You all know that I’ve been switching my books from paper to Kindle.  Another thing I’m doing at this time is picking up titles of authors I’ve either never read or are using indie publishing to debut their writing.  Granted, the latter is a little dicey; thank God for the “sample” button on these unknown authors.  As for the former, I picked an author who has been writing for a long time, but I’d never read before.  She recently started putting her backlist up and I bought, sight unseen, a duo of titles that reviewers I trust raved about.

Not going to mention author’s name or the titles, but to give you an idea of how I felt reading the books….where is insulin when you need it?  Briefly, the premise of both books was that the heroes, due to past relationships, had closed off their hearts.  One felt his love was hurtful and the other had been hurt.  Both were yummy, strong, handsome and rich.  They made some bad choices, but redeemed themselves at the end of the book.

It’s the heroines I had a problem with.  In book number one, the heroine was a single mom of a special needs child.  That’s it.  That’s the ONLY bad thing about her, if you can call trying to raise a special needs child alone as “bad”.  Otherwise, she was beautiful, patient, loving, and forgave the hero his mistake easily.  BS!  Oh, don’t get me wrong; there’s a special place in heaven for all parents who have (and keep) special needs kids.

But they ain’t perfect.  They get tired.  They get cranky.  And they have bad hair days.

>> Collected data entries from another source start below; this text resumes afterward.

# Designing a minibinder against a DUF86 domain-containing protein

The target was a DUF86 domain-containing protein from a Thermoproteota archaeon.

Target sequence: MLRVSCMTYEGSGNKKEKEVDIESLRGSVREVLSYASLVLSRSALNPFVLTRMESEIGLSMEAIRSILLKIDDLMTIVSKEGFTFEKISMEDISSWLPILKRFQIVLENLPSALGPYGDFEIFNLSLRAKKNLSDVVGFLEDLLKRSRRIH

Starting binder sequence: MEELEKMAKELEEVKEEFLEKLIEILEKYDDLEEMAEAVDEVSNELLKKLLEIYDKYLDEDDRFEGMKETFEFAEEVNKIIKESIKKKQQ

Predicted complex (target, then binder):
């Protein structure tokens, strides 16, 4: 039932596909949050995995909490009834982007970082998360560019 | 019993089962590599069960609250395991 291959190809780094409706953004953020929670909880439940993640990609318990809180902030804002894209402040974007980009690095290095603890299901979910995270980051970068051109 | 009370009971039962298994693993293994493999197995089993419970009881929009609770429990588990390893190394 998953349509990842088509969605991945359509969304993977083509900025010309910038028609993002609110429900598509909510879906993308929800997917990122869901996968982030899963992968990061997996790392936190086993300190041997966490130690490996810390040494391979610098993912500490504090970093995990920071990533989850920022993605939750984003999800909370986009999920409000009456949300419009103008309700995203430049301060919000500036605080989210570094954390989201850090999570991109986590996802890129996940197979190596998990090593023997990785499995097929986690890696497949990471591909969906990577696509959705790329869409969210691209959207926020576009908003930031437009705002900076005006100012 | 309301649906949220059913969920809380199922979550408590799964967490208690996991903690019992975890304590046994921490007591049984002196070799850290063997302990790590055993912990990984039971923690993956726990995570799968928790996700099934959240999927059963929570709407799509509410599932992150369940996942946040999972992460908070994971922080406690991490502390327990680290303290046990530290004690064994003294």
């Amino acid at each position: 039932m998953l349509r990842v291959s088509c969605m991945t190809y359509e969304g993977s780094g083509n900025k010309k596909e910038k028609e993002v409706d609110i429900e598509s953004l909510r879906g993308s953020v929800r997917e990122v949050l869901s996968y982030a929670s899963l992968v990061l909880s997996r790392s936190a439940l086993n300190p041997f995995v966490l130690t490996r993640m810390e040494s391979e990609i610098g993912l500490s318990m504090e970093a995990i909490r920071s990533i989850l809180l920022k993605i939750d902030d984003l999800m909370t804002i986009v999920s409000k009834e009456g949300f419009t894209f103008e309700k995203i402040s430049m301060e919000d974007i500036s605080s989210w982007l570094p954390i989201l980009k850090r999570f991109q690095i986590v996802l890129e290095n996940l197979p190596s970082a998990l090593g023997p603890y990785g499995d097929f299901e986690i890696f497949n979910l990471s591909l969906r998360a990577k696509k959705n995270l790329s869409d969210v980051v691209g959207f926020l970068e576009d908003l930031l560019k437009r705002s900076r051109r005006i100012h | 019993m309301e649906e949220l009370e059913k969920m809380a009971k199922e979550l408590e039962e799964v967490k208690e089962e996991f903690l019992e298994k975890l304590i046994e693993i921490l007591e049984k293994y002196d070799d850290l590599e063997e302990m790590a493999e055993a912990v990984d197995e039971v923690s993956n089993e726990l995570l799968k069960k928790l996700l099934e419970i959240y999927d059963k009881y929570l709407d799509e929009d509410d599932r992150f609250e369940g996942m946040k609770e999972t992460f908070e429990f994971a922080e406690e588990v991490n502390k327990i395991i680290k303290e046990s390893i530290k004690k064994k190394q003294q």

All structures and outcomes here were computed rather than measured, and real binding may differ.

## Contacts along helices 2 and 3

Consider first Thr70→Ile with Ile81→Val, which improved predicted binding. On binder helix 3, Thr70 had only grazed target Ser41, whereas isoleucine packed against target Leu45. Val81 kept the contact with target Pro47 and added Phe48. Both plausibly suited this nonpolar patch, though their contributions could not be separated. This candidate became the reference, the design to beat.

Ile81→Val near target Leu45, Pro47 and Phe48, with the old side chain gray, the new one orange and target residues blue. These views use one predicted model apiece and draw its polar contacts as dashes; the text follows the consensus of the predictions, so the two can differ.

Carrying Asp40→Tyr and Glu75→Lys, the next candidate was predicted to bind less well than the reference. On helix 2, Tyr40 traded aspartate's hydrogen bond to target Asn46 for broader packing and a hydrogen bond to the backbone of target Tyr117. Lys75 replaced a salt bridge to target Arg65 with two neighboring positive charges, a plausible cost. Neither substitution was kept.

There are even moments when they get as angry with their SPN child as we do with our regular kids.  And feel as guilty afterwards about it as moms of normal kids.  This heroine strolled through life NEVER having any bad stuff going on.  (Except the husband and father bailing out right off the bat which in this case is a win since this type of partner is usually worthless in the care of a SPN.)

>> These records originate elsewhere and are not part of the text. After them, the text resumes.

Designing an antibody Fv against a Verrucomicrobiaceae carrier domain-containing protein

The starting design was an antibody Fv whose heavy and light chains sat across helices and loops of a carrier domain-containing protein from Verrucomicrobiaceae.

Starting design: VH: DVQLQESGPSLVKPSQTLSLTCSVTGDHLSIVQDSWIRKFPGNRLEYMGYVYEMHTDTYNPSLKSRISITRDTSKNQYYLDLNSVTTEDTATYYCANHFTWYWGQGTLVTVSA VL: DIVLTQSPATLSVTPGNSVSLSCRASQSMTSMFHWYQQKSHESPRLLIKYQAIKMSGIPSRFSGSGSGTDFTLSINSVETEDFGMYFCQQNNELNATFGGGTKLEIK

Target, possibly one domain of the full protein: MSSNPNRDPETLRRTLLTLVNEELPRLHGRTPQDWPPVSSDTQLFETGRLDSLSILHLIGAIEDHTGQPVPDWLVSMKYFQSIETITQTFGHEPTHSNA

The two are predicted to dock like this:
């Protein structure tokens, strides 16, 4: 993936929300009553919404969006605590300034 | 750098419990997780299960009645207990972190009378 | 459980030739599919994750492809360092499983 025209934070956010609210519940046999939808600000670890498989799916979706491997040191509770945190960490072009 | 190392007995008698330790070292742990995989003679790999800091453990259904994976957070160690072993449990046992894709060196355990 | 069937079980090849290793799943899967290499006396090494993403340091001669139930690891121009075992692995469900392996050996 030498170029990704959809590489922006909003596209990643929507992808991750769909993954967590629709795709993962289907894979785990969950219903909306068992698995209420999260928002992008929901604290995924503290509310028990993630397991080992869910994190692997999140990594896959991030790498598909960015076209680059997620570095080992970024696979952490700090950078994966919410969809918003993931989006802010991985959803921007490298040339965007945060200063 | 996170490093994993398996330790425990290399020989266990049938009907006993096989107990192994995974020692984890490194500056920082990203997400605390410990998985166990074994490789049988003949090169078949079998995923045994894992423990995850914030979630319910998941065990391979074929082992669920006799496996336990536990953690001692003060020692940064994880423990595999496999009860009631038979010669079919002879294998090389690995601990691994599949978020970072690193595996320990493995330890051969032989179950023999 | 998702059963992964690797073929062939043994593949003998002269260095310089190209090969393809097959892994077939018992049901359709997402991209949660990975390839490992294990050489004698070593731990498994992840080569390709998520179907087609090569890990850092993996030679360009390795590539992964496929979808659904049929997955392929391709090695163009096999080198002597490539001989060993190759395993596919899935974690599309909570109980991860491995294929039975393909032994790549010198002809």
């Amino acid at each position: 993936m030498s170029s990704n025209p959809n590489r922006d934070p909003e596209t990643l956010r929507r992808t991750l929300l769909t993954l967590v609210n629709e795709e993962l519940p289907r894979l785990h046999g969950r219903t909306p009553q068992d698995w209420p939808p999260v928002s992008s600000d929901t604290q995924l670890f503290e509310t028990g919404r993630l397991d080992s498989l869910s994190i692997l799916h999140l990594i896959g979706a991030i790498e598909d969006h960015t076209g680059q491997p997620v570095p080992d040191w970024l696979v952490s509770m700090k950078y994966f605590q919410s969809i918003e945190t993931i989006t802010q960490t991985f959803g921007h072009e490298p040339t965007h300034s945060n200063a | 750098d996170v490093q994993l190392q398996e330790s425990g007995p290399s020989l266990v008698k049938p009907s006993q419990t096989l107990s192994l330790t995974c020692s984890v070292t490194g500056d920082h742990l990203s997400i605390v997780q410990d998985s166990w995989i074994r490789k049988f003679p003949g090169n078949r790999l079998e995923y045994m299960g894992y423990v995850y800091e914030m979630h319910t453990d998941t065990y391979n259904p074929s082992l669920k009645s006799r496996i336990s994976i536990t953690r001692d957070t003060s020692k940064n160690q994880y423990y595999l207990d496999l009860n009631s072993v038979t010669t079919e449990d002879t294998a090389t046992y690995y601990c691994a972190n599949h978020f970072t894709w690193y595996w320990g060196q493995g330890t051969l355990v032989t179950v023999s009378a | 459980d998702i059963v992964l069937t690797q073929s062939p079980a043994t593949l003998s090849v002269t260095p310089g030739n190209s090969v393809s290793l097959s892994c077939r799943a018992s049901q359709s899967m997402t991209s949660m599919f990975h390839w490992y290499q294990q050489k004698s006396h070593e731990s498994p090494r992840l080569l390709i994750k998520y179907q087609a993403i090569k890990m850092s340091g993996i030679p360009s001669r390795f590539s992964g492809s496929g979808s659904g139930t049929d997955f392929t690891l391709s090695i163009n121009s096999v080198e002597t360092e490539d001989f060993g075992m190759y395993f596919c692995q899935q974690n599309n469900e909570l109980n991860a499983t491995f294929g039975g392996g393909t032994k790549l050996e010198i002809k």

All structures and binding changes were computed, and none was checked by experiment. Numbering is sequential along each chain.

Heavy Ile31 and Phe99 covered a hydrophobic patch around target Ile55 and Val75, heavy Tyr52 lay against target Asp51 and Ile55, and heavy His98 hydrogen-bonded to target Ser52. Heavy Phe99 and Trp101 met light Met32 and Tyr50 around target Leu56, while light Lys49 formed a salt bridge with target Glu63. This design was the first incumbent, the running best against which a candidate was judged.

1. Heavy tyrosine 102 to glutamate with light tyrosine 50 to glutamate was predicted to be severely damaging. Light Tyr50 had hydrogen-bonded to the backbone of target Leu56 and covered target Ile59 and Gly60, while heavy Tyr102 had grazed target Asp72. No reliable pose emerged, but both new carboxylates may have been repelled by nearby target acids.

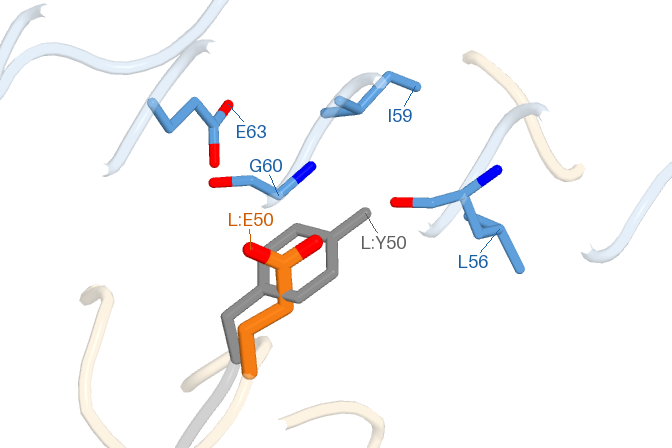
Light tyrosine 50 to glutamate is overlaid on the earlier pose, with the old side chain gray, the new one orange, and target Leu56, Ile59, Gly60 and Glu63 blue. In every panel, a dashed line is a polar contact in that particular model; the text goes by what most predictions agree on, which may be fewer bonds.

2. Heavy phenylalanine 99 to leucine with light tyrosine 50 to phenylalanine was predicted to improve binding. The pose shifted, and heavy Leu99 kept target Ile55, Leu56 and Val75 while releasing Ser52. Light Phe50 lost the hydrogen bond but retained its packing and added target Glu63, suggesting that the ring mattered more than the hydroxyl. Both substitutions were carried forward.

My second issue is that her ONLY internal conflict is that she couldn’t fall in love with anyone who might be detrimental to her child.  But from day one, this hero LOVED the child.  And the kid loved him and how the heroine missed seeing it was astounding.  It was as if she wanted to be a martyr. I just wanted to shake her!  The main reason I kept reading the book is I loved watching the relationship between the hero and child develop.

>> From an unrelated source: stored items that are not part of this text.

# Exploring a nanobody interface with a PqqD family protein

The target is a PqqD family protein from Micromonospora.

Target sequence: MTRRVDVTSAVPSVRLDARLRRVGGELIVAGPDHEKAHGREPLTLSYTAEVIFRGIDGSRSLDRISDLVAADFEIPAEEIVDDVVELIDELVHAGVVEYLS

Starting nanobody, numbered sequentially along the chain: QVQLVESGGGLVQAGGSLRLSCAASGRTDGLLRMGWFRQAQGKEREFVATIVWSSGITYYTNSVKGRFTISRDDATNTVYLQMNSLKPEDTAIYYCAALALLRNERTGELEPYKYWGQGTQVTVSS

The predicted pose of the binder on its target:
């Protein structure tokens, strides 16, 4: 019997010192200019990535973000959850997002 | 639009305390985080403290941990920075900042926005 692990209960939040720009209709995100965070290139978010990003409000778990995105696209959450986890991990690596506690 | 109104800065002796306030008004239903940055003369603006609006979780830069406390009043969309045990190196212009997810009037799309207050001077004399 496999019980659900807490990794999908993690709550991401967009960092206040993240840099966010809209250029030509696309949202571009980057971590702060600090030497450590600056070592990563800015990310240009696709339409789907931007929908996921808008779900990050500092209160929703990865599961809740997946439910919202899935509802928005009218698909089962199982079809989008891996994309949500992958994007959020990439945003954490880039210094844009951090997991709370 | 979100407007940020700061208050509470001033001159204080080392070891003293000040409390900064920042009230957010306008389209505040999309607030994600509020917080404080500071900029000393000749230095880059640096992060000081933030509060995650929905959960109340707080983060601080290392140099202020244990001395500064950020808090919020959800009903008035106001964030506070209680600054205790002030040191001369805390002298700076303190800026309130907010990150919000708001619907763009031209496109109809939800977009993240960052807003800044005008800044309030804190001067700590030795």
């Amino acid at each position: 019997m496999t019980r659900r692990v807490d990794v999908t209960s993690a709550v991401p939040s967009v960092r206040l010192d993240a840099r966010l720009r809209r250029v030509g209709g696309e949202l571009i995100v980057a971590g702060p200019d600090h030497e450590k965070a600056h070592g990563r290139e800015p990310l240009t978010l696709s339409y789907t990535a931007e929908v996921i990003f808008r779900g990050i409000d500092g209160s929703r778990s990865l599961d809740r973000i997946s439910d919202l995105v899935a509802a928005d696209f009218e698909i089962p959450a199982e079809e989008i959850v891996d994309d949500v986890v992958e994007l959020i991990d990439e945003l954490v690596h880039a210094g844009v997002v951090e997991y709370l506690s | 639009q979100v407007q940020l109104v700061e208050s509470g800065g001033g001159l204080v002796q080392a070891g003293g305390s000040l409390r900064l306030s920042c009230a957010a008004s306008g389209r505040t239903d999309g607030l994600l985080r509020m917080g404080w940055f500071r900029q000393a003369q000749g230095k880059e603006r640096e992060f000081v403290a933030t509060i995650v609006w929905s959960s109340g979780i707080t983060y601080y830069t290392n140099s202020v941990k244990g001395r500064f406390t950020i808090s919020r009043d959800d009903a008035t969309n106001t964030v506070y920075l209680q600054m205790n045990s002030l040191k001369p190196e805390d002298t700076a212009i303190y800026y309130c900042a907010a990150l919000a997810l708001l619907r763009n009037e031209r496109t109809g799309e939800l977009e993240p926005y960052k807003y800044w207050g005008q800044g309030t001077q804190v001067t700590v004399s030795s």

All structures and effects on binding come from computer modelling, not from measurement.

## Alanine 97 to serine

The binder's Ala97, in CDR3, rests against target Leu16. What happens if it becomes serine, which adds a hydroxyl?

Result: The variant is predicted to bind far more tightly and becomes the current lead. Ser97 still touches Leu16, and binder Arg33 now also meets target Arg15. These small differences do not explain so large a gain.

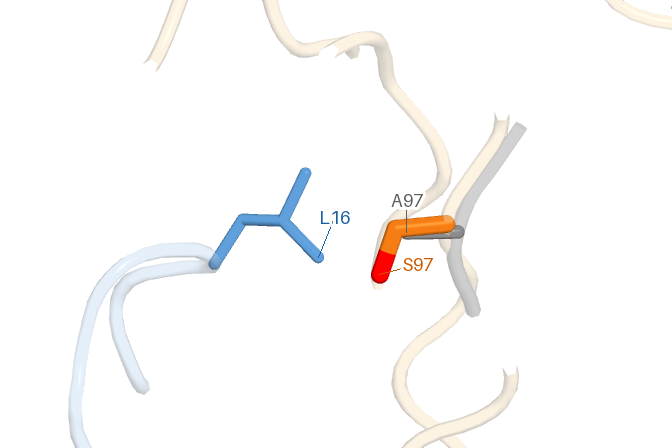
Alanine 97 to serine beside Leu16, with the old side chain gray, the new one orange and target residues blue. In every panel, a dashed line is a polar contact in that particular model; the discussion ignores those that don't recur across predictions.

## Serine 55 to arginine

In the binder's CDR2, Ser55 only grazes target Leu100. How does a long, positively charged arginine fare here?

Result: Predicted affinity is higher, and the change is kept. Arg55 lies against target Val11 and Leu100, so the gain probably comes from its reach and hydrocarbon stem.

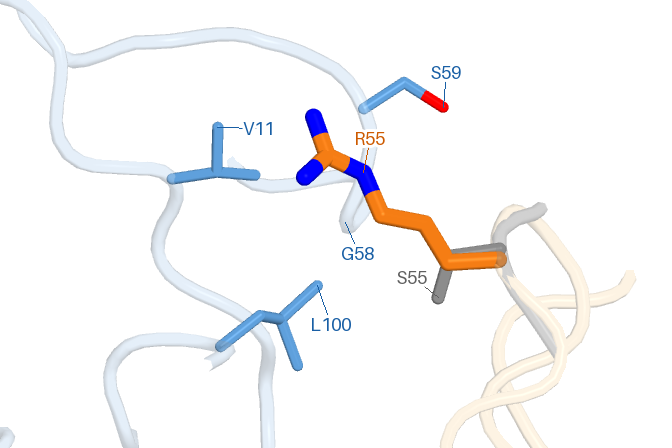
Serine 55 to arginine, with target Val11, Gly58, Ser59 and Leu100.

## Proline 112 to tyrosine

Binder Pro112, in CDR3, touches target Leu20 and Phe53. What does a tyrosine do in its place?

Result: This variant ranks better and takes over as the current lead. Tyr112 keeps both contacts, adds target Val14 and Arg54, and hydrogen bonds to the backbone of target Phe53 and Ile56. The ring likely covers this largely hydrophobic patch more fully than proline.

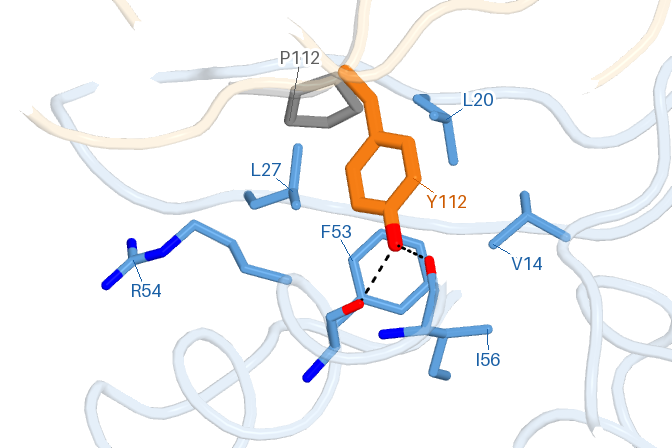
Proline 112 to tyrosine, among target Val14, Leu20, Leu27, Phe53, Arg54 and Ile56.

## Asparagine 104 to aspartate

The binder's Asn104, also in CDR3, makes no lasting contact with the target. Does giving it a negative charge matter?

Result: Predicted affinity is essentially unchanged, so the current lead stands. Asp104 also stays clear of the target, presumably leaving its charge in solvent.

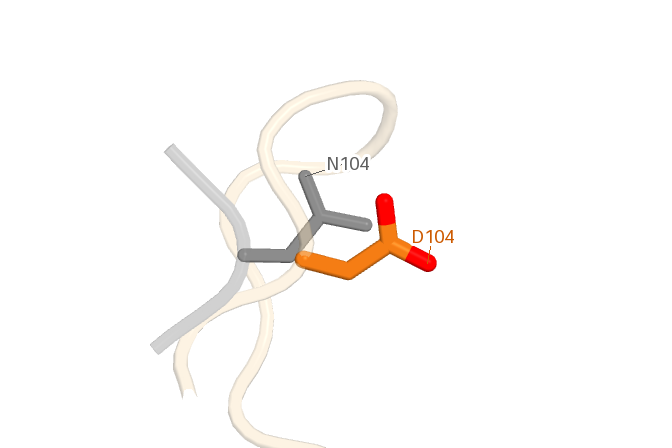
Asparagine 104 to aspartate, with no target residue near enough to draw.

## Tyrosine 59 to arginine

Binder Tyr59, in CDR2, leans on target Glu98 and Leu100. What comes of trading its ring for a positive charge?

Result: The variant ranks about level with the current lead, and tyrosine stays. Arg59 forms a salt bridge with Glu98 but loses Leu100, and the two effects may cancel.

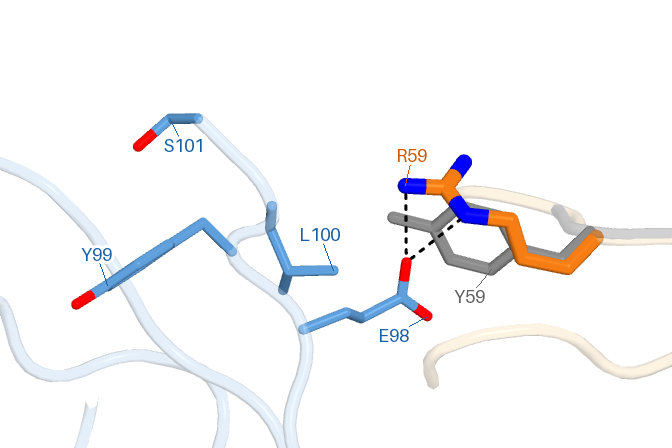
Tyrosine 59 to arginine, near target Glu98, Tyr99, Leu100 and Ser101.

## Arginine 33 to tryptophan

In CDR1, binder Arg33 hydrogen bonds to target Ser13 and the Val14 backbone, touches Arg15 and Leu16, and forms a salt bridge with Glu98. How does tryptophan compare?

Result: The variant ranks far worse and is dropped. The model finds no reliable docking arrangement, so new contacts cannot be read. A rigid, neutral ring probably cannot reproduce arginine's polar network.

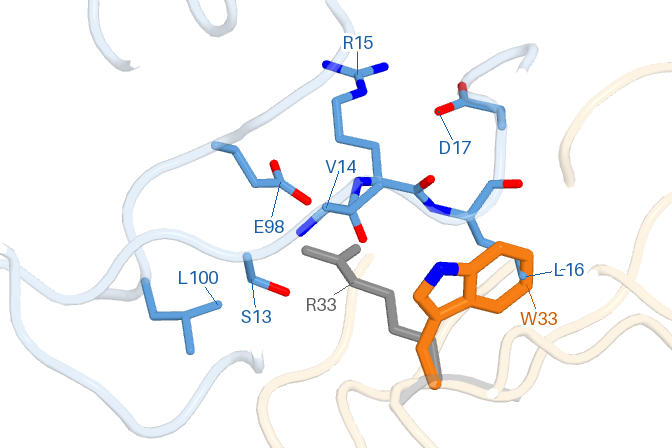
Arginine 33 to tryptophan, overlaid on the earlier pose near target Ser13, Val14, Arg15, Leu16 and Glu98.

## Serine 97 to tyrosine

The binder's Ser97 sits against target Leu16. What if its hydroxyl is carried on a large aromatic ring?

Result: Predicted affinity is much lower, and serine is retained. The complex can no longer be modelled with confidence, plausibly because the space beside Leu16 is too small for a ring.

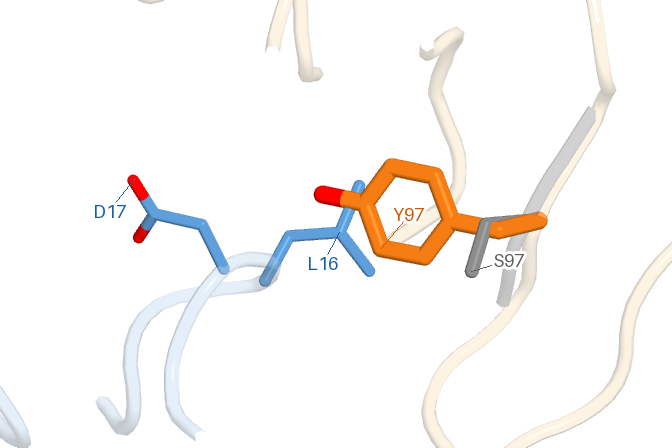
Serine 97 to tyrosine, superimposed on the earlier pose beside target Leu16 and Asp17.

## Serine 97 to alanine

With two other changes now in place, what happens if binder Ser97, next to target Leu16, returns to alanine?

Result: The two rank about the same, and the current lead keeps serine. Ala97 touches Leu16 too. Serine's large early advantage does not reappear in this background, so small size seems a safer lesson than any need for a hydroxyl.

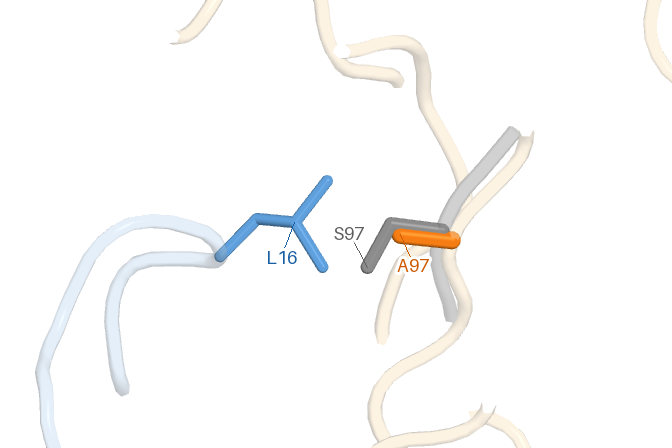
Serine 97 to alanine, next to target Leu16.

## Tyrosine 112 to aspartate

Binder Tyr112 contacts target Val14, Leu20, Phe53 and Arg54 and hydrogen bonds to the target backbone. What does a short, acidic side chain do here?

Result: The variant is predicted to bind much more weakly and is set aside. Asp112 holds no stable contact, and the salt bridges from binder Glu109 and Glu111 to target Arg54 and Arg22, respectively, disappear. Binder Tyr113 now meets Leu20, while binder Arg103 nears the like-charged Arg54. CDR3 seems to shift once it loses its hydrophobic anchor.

As to the second heroine, it’s the child as an adult.  Again, despite her handicap, she is beautiful, adorable, fun, and has a special gift that gives her a lot of independence.  But again, the worst thing about her is…oh, wait!  There wasn’t any.  Arrrgh!

To give the author her due, she ISN’T a bad writer.  Back in the days these titles were first published, reader expectation was waaay different than it is today.  But it seems to me since she has the new control over her own writing, couldn’t she have done a little re-write?  Make the heroines three-dimensional?  Updated the language to modern times?  Toughen up then up some?  At least, mess up their hair!  She doesn’t have space constraints or any editor telling her “This won’t sell.”  Shoot, she could even publish the book as originally printed AND publish an updated version that enriches the story.  As an indie author, the options are endless.


9 thoughts on “SAINT HEROINE

  1. Jackie–
    Great post. I don’t need to know the author as there are still plenty out there.
    If I have a good hair day, it’s cause for celebration.

  2. I HATE perfect people. I want flaws and serious conflict. I picked up a book by a former member of our former writers’ group. The hero was gorgeous, rich, extremely talented and successful. He paid his bills on time, was friends with all his ex-girlfriends, doted on his parents, nieces and nephews, did volunteer work 20 hours a week, was kind to everyone and gave millions to charity. The man had zero flaws, and was about as interesting to read as puddin’.

    I like characters with a little baggage. A reviewer once wrote that I liked to make my characters suffer before earning their HEA. You bet!